[Opening RAW DATA section]
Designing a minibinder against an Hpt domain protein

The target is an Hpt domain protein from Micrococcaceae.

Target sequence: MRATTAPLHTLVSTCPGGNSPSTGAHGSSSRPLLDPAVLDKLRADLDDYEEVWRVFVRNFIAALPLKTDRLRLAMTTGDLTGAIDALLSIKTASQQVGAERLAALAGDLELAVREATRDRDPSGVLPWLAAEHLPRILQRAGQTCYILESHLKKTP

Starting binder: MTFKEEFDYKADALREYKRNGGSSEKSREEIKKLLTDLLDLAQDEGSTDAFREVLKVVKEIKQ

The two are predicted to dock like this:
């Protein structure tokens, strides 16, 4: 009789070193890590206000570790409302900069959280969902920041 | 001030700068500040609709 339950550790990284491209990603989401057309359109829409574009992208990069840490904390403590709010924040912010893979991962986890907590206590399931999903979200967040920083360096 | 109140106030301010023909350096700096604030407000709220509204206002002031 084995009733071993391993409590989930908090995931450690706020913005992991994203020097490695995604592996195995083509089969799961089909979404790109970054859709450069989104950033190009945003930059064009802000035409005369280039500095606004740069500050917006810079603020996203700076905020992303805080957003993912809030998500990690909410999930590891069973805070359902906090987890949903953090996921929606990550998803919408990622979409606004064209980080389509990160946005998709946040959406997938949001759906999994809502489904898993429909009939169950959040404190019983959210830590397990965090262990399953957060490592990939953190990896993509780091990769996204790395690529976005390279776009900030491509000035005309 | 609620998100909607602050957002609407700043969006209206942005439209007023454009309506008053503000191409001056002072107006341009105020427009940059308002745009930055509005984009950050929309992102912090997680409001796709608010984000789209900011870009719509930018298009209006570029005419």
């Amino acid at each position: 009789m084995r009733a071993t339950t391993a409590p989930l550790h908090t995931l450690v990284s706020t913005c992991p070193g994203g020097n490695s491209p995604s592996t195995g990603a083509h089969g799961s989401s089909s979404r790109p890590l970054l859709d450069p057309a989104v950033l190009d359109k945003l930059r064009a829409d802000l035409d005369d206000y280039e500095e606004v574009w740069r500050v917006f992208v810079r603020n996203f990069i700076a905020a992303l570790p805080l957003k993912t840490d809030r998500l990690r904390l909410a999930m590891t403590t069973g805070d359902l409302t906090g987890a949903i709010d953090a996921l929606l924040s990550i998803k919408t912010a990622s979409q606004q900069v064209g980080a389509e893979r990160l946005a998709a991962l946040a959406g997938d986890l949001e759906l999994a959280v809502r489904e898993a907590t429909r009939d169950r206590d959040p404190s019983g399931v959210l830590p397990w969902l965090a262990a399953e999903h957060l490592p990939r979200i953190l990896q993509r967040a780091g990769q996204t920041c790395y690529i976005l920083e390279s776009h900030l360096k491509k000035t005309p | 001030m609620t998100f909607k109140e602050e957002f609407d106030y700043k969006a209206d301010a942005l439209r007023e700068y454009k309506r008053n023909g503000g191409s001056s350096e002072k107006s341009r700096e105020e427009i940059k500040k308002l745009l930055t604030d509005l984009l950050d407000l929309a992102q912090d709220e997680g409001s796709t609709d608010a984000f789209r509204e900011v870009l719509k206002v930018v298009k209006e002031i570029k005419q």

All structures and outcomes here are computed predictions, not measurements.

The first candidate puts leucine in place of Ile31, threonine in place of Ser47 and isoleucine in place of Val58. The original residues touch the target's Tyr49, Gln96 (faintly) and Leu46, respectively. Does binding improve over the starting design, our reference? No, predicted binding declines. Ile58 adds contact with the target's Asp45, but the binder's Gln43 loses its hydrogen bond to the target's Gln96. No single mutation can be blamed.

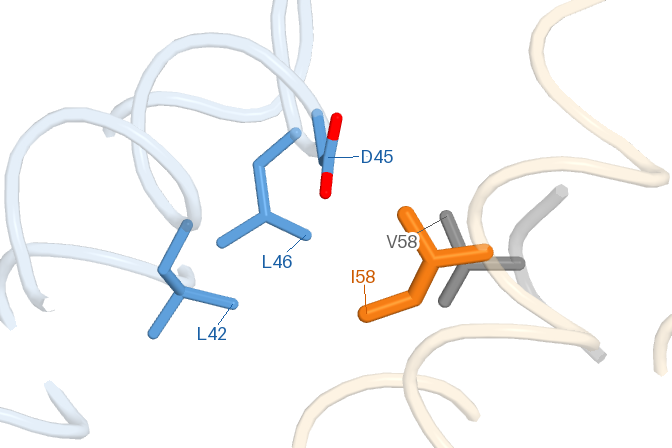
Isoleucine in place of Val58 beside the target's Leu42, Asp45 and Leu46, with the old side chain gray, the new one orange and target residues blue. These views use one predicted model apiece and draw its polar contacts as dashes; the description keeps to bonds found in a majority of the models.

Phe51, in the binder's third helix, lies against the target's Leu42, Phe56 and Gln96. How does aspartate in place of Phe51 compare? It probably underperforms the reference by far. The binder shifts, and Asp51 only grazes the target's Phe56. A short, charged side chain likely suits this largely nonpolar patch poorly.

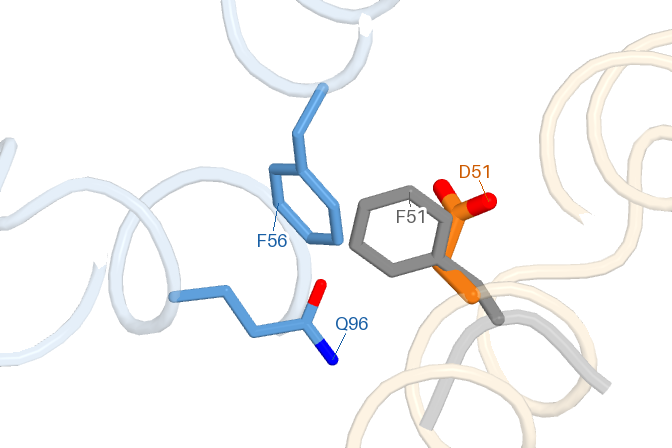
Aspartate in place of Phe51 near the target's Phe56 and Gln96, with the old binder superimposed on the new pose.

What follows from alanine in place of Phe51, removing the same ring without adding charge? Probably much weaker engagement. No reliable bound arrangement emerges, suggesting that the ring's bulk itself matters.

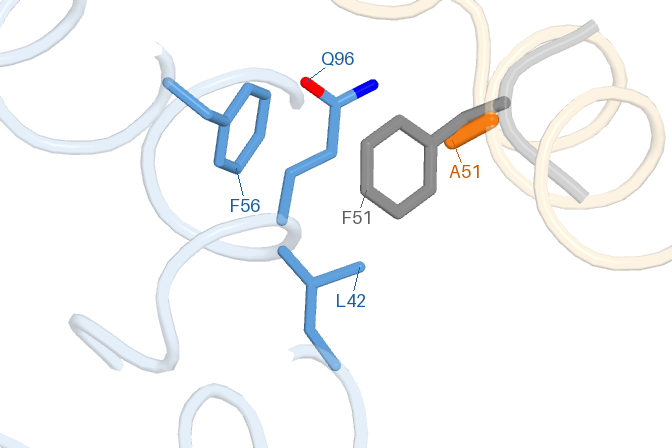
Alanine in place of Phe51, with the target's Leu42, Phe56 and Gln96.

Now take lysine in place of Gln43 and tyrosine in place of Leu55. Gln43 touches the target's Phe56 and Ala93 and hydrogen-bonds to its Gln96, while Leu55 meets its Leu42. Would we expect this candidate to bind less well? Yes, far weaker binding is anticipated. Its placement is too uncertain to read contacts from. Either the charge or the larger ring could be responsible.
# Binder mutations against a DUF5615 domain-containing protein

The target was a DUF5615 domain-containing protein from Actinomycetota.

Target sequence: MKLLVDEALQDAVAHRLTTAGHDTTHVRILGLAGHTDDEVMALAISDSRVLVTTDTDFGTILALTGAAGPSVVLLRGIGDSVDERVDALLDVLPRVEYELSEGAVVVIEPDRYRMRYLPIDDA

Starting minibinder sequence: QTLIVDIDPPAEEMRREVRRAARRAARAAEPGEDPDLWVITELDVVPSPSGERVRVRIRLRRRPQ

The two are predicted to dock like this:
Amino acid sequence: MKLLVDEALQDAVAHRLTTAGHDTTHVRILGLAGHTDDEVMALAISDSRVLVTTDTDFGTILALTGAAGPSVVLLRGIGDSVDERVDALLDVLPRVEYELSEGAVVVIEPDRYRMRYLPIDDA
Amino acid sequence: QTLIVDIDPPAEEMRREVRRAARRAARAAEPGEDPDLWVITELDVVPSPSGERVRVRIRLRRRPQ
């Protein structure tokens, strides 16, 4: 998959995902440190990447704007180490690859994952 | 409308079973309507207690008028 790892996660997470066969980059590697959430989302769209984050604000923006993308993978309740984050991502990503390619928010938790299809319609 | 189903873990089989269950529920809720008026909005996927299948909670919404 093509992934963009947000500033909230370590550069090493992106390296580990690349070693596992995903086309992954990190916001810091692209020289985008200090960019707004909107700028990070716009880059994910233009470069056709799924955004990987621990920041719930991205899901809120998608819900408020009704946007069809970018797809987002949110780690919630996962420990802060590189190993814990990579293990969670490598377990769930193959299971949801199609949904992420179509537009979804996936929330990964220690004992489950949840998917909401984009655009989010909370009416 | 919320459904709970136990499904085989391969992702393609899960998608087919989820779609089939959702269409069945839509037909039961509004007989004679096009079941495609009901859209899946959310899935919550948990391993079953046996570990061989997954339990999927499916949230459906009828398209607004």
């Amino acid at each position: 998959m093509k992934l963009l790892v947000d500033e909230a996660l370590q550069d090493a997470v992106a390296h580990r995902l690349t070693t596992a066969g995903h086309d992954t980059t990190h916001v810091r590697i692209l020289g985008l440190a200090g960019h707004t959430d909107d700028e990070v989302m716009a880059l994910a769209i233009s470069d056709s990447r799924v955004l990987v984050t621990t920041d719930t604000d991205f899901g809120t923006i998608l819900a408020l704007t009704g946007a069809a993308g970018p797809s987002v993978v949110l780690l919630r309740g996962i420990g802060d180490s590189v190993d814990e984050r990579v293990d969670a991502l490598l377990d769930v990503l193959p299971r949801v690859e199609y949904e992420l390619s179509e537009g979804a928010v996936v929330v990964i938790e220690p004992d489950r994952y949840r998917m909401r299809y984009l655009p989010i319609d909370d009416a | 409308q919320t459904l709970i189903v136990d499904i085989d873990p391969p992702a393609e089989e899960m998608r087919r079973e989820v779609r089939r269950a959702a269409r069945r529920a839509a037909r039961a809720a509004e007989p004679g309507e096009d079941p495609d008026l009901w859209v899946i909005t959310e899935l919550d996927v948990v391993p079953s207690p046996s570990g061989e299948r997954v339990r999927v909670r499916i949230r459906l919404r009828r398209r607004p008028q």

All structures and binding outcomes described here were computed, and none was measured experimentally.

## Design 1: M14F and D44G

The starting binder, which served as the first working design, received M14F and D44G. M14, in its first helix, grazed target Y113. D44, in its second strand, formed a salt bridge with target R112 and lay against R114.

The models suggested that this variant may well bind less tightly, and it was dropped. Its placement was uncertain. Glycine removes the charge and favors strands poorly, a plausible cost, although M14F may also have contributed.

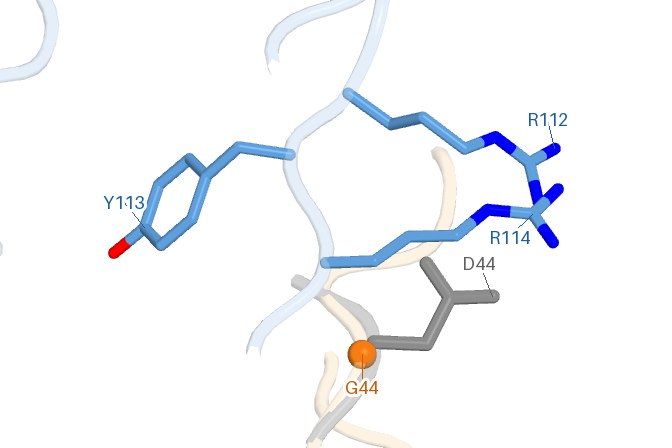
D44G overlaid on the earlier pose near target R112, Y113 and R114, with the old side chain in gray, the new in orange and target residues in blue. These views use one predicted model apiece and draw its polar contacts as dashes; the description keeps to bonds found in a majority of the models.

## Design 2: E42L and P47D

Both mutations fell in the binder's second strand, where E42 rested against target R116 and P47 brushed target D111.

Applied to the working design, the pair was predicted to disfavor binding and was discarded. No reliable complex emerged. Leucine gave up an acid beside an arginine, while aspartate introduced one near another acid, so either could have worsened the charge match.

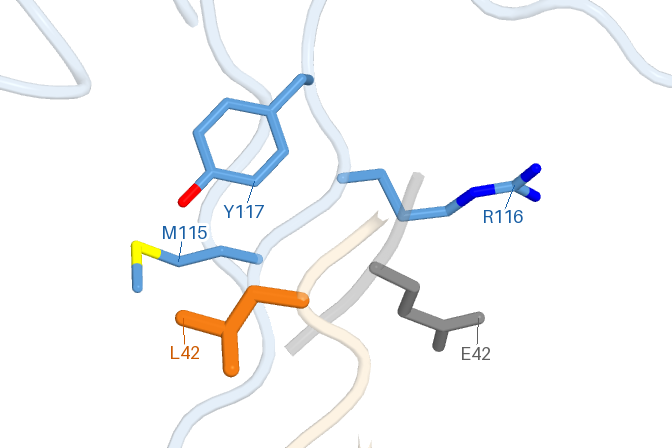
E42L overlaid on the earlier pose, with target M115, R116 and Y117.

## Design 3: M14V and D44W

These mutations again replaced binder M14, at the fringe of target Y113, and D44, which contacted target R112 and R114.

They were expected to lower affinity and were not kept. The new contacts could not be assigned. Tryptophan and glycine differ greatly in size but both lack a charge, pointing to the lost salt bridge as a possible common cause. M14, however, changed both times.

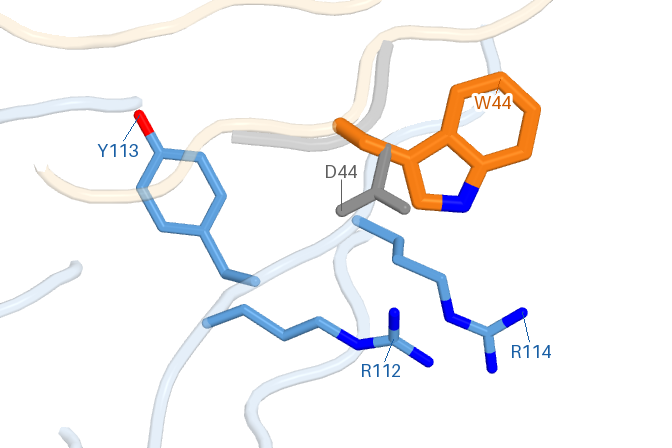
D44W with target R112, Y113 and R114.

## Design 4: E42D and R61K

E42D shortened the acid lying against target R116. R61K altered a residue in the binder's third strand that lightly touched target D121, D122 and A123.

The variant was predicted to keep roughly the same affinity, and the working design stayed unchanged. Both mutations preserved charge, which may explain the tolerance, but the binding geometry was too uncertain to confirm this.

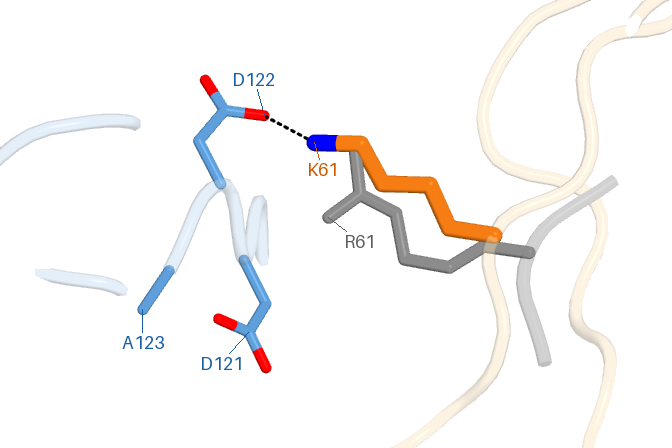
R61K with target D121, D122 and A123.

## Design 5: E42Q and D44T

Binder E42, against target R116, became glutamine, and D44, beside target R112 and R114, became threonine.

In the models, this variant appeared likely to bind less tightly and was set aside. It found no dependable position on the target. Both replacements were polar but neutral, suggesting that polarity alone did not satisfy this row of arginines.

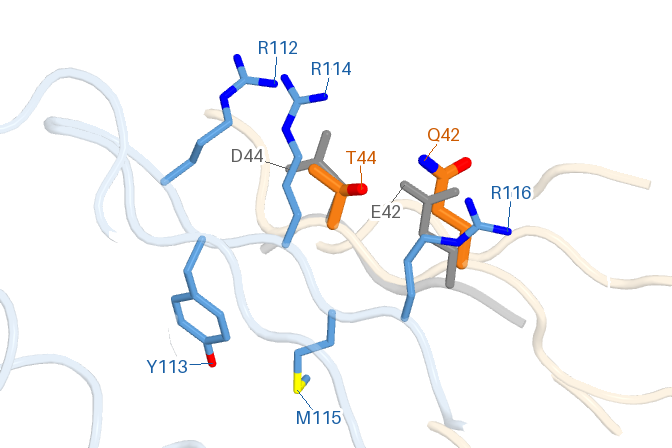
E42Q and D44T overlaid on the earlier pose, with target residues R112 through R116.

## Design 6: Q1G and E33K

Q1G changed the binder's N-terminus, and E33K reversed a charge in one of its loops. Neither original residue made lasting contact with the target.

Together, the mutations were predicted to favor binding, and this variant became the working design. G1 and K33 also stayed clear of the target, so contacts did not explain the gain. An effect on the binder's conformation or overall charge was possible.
[Closing RAW DATA section]
ACTION ITEM
Please print the lines above word for word, starting at the one with "The starting binder, which" and ending at the one with "## Design 4: E42D and R61K", both included, and without any picture.

ANSWER BOX
The starting binder, which served as the first working design, received M14F and D44G. M14, in its first helix, grazed target Y113. D44, in its second strand, formed a salt bridge with target R112 and lay against R114.

The models suggested that this variant may well bind less tightly, and it was dropped. Its placement was uncertain. Glycine removes the charge and favors strands poorly, a plausible cost, although M14F may also have contributed.

D44G overlaid on the earlier pose near target R112, Y113 and R114, with the old side chain in gray, the new in orange and target residues in blue. These views use one predicted model apiece and draw its polar contacts as dashes; the description keeps to bonds found in a majority of the models.

## Design 2: E42L and P47D

Both mutations fell in the binder's second strand, where E42 rested against target R116 and P47 brushed target D111.

Applied to the working design, the pair was predicted to disfavor binding and was discarded. No reliable complex emerged. Leucine gave up an acid beside an arginine, while aspartate introduced one near another acid, so either could have worsened the charge match.

E42L overlaid on the earlier pose, with target M115, R116 and Y117.

## Design 3: M14V and D44W

These mutations again replaced binder M14, at the fringe of target Y113, and D44, which contacted target R112 and R114.

They were expected to lower affinity and were not kept. The new contacts could not be assigned. Tryptophan and glycine differ greatly in size but both lack a charge, pointing to the lost salt bridge as a possible common cause. M14, however, changed both times.

D44W with target R112, Y113 and R114.

## Design 4: E42D and R61K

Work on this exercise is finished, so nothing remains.